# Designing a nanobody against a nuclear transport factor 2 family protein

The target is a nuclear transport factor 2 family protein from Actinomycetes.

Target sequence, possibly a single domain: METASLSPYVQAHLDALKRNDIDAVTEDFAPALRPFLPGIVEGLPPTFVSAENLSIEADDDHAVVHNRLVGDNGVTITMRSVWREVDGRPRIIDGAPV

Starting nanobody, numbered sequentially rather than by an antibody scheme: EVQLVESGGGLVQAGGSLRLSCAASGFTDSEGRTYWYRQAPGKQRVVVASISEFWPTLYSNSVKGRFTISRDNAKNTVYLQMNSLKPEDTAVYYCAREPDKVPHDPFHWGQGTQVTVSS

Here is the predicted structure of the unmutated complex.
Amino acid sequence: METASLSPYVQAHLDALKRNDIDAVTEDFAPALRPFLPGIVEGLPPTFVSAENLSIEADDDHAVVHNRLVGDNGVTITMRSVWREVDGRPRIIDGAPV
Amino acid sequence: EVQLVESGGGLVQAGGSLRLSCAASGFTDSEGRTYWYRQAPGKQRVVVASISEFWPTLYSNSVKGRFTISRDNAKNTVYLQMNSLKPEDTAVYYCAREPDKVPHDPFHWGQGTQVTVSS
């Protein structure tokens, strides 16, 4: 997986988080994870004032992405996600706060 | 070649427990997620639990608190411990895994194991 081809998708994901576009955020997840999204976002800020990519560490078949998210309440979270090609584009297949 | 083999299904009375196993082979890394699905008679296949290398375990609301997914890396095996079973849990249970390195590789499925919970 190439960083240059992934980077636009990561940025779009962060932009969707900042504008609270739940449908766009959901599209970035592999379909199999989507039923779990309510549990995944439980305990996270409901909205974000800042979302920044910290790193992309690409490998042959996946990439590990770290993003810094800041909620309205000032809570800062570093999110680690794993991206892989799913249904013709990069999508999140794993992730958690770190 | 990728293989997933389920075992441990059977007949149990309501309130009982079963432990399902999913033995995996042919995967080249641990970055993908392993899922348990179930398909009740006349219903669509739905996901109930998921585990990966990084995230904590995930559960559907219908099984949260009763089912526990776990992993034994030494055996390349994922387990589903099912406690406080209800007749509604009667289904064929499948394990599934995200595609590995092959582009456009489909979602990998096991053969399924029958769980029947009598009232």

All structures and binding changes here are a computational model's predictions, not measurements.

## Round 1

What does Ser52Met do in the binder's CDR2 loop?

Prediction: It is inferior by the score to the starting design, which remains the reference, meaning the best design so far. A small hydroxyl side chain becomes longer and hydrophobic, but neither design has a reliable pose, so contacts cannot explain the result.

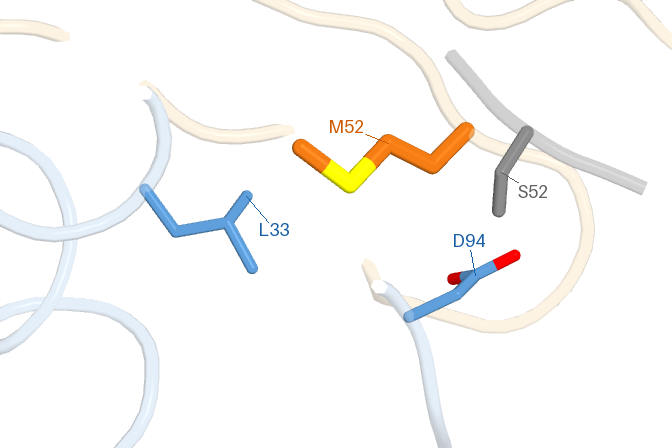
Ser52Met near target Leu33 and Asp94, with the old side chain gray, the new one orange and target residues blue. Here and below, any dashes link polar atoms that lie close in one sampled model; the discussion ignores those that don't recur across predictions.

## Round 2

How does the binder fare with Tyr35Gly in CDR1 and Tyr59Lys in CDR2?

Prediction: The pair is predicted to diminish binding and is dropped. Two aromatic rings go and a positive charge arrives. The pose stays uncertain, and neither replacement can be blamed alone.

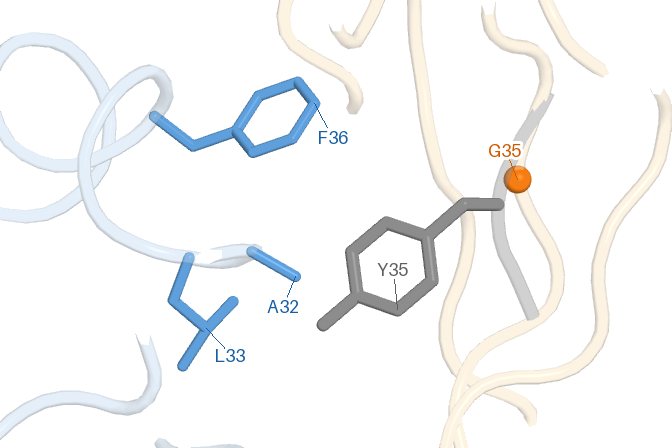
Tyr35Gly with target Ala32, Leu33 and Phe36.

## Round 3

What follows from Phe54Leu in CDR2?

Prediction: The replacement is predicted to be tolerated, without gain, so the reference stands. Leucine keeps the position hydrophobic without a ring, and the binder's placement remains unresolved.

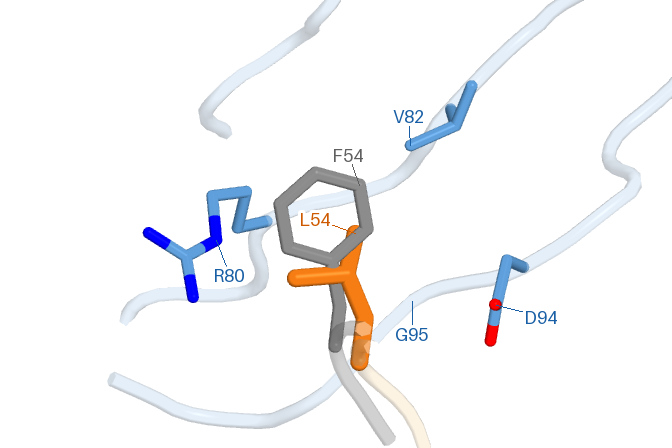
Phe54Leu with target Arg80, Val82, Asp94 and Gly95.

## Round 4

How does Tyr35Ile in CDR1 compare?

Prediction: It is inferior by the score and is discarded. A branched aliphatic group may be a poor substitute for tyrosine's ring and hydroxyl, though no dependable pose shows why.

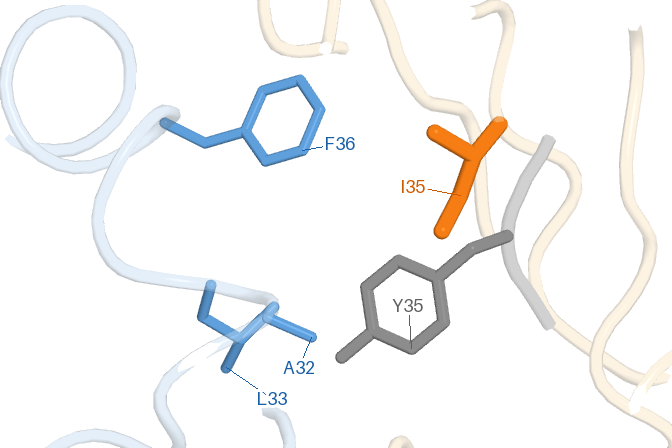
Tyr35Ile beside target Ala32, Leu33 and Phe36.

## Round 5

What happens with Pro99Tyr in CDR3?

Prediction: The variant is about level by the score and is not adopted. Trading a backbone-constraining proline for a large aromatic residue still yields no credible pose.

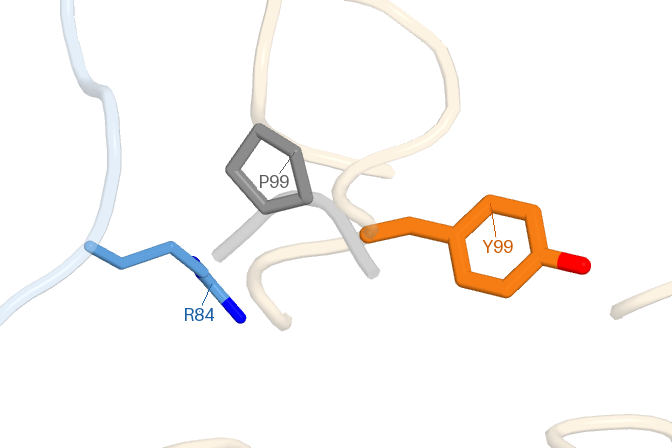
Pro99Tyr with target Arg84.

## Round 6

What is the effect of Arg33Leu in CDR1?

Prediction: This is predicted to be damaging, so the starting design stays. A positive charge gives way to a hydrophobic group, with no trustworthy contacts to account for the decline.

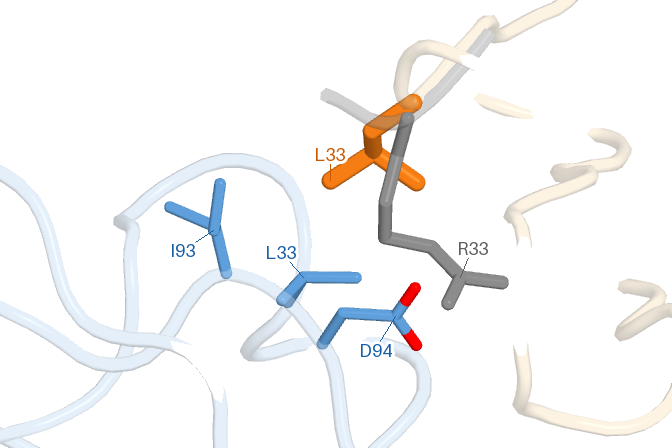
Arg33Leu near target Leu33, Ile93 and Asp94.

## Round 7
...
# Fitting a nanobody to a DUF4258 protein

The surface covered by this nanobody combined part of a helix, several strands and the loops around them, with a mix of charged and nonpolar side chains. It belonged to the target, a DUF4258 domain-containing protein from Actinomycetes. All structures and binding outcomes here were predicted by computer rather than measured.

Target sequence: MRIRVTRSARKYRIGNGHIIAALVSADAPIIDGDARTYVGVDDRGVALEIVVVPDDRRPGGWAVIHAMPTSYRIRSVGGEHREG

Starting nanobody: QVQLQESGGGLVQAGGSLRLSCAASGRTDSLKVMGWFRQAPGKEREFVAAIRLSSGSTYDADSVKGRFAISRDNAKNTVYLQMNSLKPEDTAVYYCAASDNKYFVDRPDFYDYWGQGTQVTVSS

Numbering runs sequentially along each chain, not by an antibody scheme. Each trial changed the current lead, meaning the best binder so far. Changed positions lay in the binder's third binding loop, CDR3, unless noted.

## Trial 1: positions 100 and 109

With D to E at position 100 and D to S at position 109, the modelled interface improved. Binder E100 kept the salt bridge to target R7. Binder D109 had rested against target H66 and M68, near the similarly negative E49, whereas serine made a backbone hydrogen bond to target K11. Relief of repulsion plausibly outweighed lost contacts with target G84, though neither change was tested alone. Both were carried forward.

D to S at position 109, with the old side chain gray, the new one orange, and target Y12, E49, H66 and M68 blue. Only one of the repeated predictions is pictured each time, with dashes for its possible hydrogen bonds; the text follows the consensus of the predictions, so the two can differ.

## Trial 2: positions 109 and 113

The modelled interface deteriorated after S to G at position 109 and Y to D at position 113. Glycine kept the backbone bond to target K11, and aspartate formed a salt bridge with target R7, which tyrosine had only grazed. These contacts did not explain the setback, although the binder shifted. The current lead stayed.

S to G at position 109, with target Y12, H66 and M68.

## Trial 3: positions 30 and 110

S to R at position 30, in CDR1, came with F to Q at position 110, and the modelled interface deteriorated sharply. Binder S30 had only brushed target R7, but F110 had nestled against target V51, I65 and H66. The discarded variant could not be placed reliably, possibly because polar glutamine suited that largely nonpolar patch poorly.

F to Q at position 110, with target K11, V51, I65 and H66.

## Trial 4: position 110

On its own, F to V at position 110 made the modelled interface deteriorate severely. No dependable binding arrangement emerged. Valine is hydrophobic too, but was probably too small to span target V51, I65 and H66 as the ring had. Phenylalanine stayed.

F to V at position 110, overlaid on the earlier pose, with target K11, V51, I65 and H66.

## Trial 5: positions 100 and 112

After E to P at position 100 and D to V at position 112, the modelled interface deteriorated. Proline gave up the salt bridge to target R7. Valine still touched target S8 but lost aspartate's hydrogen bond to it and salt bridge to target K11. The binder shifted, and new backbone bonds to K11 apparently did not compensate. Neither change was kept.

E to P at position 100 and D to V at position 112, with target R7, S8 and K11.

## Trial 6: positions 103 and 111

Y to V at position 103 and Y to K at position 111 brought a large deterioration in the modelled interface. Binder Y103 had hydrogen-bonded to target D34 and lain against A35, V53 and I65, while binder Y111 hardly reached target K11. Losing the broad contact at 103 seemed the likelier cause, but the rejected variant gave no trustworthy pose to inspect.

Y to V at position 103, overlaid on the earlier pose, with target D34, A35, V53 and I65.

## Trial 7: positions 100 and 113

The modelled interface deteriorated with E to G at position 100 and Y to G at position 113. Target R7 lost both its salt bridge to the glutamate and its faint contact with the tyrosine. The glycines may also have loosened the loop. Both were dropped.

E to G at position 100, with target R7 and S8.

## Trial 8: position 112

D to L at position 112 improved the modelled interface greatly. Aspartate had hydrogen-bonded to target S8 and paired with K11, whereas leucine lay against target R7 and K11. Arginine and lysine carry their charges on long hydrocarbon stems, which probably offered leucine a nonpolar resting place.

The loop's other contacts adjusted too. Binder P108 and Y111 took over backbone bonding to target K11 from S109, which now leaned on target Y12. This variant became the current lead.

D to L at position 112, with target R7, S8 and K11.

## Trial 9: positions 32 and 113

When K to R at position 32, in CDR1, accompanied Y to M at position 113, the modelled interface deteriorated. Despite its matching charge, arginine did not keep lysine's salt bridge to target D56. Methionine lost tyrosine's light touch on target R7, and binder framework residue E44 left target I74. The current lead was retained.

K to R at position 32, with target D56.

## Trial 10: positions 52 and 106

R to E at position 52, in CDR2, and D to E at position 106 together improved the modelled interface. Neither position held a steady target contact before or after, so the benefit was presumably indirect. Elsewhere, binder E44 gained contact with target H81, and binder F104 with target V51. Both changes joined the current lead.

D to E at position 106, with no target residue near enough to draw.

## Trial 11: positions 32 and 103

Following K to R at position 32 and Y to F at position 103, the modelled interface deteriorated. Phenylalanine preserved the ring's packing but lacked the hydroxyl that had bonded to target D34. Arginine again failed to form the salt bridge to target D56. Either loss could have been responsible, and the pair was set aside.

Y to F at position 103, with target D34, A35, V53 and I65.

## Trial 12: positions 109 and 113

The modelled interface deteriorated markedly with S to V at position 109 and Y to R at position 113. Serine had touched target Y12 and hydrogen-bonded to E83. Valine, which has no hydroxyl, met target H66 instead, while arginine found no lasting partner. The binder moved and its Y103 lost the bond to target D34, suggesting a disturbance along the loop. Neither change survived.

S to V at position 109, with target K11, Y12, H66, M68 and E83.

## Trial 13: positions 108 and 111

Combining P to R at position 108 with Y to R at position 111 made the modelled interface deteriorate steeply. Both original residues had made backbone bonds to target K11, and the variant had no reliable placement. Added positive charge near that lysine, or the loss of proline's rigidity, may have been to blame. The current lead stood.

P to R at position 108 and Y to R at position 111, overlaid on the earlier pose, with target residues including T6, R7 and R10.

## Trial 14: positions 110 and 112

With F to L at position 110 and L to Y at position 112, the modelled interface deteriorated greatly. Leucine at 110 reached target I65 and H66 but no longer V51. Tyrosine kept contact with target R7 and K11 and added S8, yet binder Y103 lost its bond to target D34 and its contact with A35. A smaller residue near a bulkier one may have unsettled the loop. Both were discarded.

■ Directions for this task: From the data above, copy each line that holds "EVQLVESGGGLVQAGGSLRLSCAASGFTDSEGRTYWYRQAPGKQRVVVASISEFWPTLYSNSVKGRFTISRDNAKNTVYLQMNSLKPEDTAVYYCAREPDKVPHDPFHWGQGTQVTVSS".

■ Solution for this task:
Starting nanobody, numbered sequentially rather than by an antibody scheme: EVQLVESGGGLVQAGGSLRLSCAASGFTDSEGRTYWYRQAPGKQRVVVASISEFWPTLYSNSVKGRFTISRDNAKNTVYLQMNSLKPEDTAVYYCAREPDKVPHDPFHWGQGTQVTVSS
Amino acid sequence: EVQLVESGGGLVQAGGSLRLSCAASGFTDSEGRTYWYRQAPGKQRVVVASISEFWPTLYSNSVKGRFTISRDNAKNTVYLQMNSLKPEDTAVYYCAREPDKVPHDPFHWGQGTQVTVSS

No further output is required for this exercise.